For most of the cases we could not identify the source of drugs or indication when the drug was prescribed, since this data were not collected systematically in medical records. The information on ingested dose was self-reported. Finally, there is a possibility that the rates of pregabalin poisoning and abuse in Serbia are underestimated for several reasons. As mentioned earlier, analytical confirmation of poisoning cases was done in a third of all study cases, and analysis was performed when deemed necessary by the clinician. In addition, not all poisonings in Serbia are treated in NPCC, however it is a reference facility for acute poisonings and our data may reflect the frequency of poisonings and drug abuse in our country.

Conclusion

The results of our study show that the cases of poisoning and abuse of pregabalin are on the rise in Serbia. This coincided with a steady increase in overall pregabalin consumption during the study period. Although there is no evidence of widespread use, abuse and overdose of gabapentin in our country, caution and constant monitoring will be critical in the future.

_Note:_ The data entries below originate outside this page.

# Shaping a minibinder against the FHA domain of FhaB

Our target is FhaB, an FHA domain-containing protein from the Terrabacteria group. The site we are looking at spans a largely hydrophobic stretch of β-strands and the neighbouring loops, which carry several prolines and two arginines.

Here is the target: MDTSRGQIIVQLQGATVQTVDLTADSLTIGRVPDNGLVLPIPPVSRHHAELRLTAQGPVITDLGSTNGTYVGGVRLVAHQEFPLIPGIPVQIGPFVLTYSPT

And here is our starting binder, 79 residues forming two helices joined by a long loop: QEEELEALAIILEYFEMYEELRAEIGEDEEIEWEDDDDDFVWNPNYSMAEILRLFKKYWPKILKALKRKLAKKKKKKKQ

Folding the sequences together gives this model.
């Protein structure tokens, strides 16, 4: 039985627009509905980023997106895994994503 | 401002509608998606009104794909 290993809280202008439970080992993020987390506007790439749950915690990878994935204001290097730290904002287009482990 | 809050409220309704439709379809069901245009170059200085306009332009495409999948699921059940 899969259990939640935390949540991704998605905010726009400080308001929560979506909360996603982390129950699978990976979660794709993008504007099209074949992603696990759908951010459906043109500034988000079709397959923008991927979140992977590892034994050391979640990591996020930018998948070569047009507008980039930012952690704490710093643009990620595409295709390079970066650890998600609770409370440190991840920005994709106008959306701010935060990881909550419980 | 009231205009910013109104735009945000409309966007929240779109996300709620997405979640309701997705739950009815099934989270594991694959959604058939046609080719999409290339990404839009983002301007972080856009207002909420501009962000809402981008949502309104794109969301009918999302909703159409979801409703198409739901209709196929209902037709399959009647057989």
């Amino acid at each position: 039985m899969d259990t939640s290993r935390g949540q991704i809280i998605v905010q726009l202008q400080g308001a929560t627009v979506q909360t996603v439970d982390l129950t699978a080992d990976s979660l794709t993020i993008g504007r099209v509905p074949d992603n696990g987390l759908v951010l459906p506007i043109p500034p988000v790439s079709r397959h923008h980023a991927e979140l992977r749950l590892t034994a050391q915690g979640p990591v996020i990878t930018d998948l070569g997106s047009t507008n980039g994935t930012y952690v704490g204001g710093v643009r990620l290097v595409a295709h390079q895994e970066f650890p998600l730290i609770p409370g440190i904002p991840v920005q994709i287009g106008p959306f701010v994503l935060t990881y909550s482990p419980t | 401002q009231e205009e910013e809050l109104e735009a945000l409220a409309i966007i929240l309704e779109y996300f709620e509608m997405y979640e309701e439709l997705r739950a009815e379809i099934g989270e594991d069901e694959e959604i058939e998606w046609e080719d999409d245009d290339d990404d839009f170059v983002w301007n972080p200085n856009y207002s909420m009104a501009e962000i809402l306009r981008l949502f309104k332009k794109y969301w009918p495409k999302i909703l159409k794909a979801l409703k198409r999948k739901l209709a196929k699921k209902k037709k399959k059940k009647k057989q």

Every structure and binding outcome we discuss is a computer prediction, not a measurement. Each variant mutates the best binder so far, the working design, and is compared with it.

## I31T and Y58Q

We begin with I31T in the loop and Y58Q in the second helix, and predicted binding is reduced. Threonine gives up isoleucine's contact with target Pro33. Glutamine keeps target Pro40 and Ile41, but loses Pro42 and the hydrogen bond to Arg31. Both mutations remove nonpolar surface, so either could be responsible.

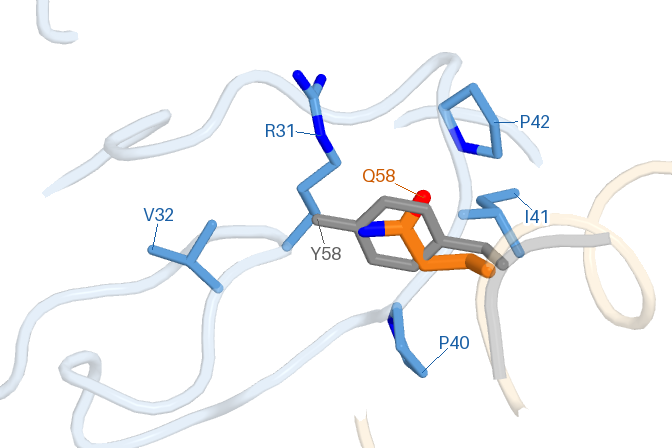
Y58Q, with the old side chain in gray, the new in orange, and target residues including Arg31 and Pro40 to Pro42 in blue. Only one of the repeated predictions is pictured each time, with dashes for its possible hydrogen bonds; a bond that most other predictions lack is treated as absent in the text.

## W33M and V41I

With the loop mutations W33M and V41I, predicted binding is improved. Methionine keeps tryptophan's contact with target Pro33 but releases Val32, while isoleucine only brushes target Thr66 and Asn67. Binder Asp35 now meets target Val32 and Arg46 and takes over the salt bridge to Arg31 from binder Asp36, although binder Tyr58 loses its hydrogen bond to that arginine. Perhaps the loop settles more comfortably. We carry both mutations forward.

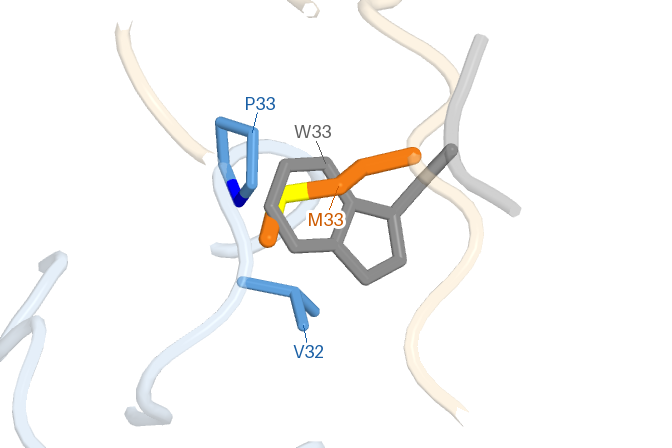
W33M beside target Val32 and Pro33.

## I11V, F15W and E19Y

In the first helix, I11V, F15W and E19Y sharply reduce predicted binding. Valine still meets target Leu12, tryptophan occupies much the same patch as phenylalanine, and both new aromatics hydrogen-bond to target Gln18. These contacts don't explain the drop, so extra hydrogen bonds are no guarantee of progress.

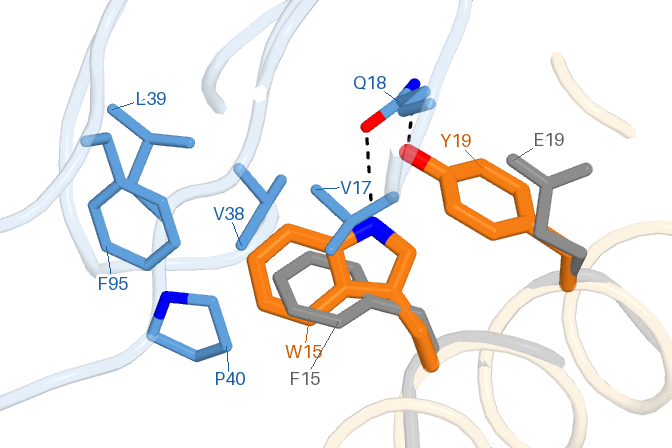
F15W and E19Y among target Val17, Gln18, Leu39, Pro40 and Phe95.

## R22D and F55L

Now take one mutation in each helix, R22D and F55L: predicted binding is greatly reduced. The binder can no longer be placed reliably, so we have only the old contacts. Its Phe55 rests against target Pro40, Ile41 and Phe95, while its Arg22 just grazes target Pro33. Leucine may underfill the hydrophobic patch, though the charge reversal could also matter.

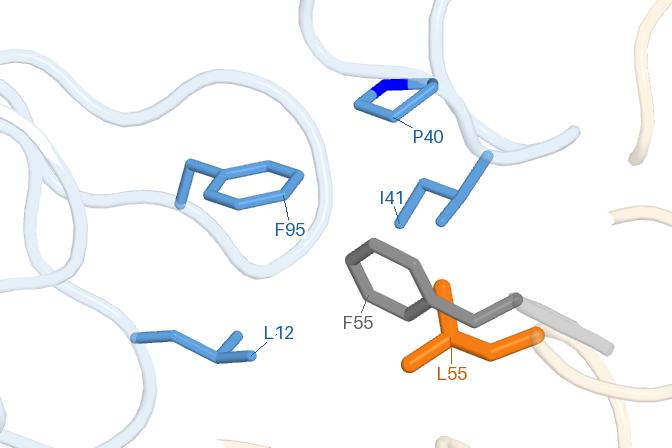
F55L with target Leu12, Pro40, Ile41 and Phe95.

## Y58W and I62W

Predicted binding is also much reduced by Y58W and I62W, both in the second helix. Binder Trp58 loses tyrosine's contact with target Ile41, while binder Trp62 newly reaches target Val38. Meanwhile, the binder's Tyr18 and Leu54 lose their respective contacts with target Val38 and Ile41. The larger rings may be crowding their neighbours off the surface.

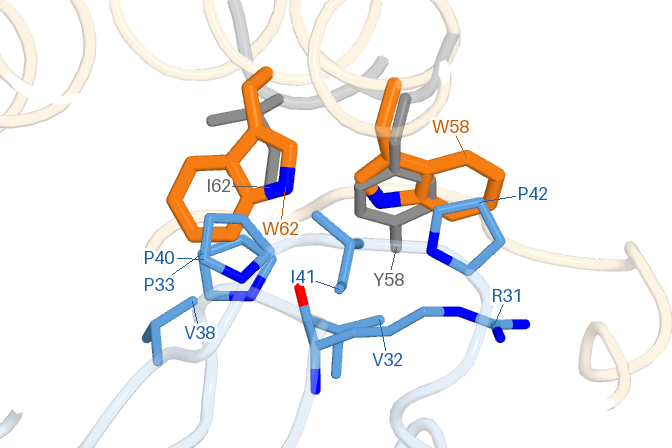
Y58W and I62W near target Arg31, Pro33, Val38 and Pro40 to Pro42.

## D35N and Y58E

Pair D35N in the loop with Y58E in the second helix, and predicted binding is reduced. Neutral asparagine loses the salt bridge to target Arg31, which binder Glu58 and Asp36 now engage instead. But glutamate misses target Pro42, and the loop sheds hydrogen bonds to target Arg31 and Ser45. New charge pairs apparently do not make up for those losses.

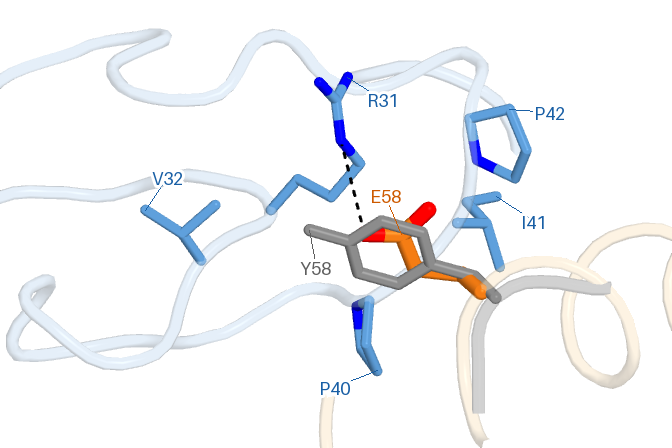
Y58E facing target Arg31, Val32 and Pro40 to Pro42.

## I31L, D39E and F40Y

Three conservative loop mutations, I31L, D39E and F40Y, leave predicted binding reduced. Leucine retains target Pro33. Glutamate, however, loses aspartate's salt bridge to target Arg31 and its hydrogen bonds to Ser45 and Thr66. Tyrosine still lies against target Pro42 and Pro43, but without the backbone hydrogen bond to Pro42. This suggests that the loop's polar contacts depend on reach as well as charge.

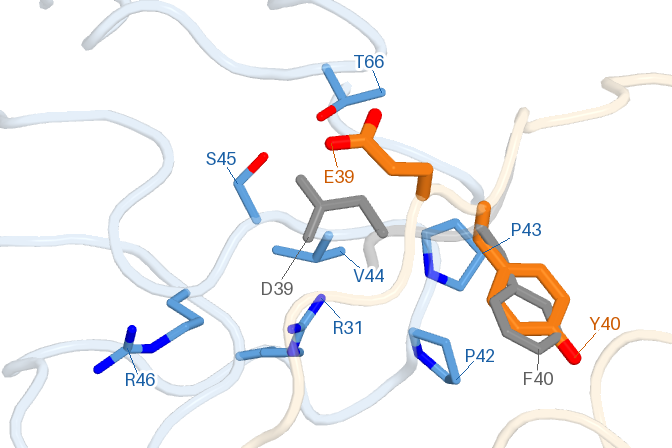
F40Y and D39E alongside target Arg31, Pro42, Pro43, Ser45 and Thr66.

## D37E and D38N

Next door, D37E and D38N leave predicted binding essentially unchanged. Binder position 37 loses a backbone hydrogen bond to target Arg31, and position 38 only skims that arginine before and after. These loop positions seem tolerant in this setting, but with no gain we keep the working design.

Isolated ingestions of pregabalin lead to minor poisonings, but in most cases other psychoactive substances were co-ingested, resulting in more severe clinical manifestations in the poisoned patients. Clinicians and policy makers should be aware of the risk, and caution should be exercised when prescribing pregabalin to patients at risk of abuse such as socially disadvantaged populations and patients with a history of problematic substance use. Due to the growing toxicological significance of gabapentinoids, analytical laboratories should consider including them in toxicological screening protocols when feasible.

In addition to treating acute poisonings as the main task, the National Poison Control Centre in Belgrade will continue to conduct toxicovigilance, in order to prevent and reduce the possible risk for the community and to undertake appropriate and timely measures. Since data on the proportion of gabapentinoids in drug-related deaths are still not available for Serbia, future studies should be conducted to obtain a comprehensive picture of the gabapentinoid abuse in our country. Finally, this study did not aim to diminish the importance and role of gabapentinoids in clinical practice, but to raise awareness of potential risks associated with the growing trend of use of these drugs.

Acknowledgments

This work is part of the project of the Military Medical Academy Medical Faculty, University of Defense, Belgrade, Serbia (Project Number: MF VMA 06/22-24).

Author Contributions

All authors made a significant contribution to the work reported, whether that is in the conception, study design, execution, acquisition of data, analysis, and interpretation, or in all areas; took part in drafting, revising or critically reviewing the article; gave final approval of the version to be published; have agree on the journal to which the article has been submitted; and agree to be accountable for all aspects of the work.

Disclosure

The authors report no conflicts of interest in this work.